WHAT YOU SHOULD DO —
Below are the records; count the lines in which "HicB" occurs and report only that number.

PROVIDED DATA —
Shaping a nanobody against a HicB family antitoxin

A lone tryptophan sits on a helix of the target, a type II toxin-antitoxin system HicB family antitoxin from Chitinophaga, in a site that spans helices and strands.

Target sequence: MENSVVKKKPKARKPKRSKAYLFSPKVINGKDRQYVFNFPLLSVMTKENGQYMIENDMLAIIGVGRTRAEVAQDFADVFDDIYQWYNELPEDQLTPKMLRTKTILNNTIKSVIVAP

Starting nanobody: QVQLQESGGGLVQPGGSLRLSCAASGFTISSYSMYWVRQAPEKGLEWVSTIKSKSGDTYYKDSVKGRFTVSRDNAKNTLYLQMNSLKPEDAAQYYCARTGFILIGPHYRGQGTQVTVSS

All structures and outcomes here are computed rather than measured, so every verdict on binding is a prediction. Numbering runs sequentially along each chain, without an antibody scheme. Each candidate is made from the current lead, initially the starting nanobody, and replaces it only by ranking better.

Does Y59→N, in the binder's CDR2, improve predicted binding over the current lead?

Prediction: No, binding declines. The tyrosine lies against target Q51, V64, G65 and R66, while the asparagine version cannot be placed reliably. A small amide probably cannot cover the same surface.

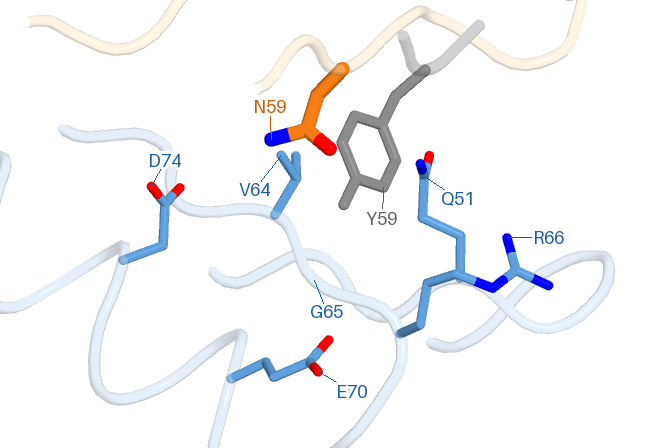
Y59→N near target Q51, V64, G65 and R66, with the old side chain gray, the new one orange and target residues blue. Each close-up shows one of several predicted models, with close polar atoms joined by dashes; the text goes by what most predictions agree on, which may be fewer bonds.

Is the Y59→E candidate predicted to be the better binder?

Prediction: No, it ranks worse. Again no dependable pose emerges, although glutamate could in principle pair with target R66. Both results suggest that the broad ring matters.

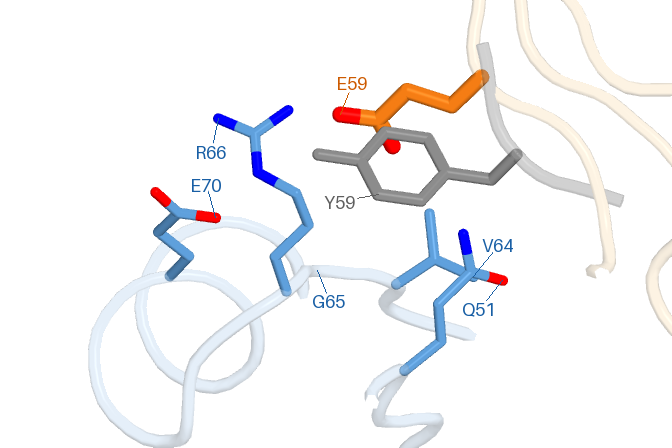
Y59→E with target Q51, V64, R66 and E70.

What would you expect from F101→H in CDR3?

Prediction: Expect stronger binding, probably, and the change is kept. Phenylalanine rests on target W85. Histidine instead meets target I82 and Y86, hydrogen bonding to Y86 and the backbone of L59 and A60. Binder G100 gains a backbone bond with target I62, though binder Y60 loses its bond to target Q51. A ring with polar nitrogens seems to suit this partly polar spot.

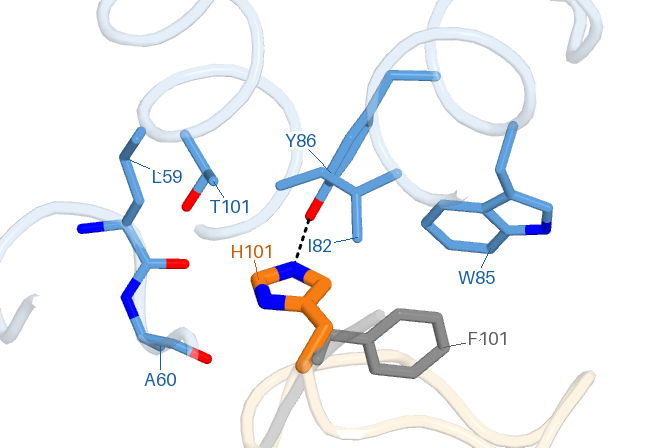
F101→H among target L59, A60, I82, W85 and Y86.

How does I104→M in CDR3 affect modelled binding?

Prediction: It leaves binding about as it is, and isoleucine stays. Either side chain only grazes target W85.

THE ANSWER —
2